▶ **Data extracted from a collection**

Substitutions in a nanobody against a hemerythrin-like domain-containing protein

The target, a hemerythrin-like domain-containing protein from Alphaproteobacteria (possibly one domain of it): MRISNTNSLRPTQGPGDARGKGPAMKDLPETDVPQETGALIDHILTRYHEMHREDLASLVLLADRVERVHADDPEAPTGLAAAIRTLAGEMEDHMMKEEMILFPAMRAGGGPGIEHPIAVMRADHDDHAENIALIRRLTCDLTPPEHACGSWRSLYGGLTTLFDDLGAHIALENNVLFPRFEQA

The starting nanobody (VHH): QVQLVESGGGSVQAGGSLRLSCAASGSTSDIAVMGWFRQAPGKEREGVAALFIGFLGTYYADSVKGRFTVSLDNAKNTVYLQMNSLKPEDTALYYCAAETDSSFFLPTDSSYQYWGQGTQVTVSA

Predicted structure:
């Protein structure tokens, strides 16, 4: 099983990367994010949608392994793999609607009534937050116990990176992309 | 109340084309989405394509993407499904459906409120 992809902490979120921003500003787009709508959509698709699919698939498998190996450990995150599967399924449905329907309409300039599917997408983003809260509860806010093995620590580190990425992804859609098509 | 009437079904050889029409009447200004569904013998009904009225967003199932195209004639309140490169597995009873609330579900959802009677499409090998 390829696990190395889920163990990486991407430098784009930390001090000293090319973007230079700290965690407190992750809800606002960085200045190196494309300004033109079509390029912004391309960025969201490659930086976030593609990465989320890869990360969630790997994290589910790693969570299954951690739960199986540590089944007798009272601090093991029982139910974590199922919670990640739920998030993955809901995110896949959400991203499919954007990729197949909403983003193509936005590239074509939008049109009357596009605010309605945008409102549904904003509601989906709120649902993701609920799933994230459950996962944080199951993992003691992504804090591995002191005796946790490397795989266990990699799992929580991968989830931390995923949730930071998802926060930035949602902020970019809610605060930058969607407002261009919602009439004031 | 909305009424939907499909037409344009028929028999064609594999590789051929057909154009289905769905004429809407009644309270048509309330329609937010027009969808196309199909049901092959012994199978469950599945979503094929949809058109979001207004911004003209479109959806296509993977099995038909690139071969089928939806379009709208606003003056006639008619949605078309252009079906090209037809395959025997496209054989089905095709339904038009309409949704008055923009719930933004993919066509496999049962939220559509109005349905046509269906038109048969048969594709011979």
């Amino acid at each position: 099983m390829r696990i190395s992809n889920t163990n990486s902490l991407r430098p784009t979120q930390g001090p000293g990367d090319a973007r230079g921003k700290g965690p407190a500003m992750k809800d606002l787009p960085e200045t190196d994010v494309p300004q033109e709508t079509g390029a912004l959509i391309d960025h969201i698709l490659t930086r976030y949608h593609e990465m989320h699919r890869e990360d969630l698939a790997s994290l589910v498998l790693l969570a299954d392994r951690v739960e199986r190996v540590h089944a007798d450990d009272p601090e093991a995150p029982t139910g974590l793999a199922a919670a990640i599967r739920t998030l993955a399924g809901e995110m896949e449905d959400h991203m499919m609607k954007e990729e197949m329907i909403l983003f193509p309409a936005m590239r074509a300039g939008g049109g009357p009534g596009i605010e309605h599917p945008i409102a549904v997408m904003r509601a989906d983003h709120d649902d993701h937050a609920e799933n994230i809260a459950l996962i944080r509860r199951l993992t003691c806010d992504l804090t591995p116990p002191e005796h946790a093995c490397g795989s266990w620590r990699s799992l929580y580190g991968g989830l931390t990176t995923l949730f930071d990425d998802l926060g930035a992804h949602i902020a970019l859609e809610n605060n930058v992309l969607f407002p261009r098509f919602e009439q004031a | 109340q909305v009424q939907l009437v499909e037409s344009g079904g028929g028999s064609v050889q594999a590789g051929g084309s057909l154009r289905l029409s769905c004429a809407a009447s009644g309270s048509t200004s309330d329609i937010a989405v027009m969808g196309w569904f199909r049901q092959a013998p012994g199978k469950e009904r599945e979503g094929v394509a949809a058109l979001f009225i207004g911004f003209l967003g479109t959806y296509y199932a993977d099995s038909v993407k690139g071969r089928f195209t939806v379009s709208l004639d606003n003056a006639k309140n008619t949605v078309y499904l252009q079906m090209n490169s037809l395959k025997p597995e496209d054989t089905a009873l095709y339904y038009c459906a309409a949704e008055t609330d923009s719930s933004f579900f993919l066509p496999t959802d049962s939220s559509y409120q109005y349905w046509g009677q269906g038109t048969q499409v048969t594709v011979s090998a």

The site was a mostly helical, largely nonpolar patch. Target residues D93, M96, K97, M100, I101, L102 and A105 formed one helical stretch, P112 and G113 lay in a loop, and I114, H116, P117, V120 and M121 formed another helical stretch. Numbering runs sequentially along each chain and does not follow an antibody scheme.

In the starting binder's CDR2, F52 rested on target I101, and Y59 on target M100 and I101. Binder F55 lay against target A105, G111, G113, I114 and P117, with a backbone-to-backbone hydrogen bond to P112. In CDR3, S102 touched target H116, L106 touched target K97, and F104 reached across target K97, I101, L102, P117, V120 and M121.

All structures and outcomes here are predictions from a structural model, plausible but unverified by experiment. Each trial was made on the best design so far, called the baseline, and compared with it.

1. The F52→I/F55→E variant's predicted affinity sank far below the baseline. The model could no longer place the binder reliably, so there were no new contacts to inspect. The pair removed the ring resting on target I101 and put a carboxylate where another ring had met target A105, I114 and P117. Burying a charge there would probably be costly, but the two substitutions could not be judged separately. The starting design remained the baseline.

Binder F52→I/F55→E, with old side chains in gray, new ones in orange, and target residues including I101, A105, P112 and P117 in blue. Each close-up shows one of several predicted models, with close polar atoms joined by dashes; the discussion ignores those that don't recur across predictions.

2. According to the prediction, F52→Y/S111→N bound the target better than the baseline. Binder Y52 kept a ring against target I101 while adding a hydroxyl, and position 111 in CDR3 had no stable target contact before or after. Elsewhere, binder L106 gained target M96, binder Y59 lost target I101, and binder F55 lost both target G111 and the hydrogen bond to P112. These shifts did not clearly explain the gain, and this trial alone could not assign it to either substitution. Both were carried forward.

▶ **Task to carry out**
Return a word-for-word copy of the lines above from the one holding "The site was" through the one holding "All structures and", with both of them included and nothing besides.

▶ **Solution to the exercise**
The site was a mostly helical, largely nonpolar patch. Target residues D93, M96, K97, M100, I101, L102 and A105 formed one helical stretch, P112 and G113 lay in a loop, and I114, H116, P117, V120 and M121 formed another helical stretch. Numbering runs sequentially along each chain and does not follow an antibody scheme.

In the starting binder's CDR2, F52 rested on target I101, and Y59 on target M100 and I101. Binder F55 lay against target A105, G111, G113, I114 and P117, with a backbone-to-backbone hydrogen bond to P112. In CDR3, S102 touched target H116, L106 touched target K97, and F104 reached across target K97, I101, L102, P117, V120 and M121.

All structures and outcomes here are predictions from a structural model, plausible but unverified by experiment. Each trial was made on the best design so far, called the baseline, and compared with it.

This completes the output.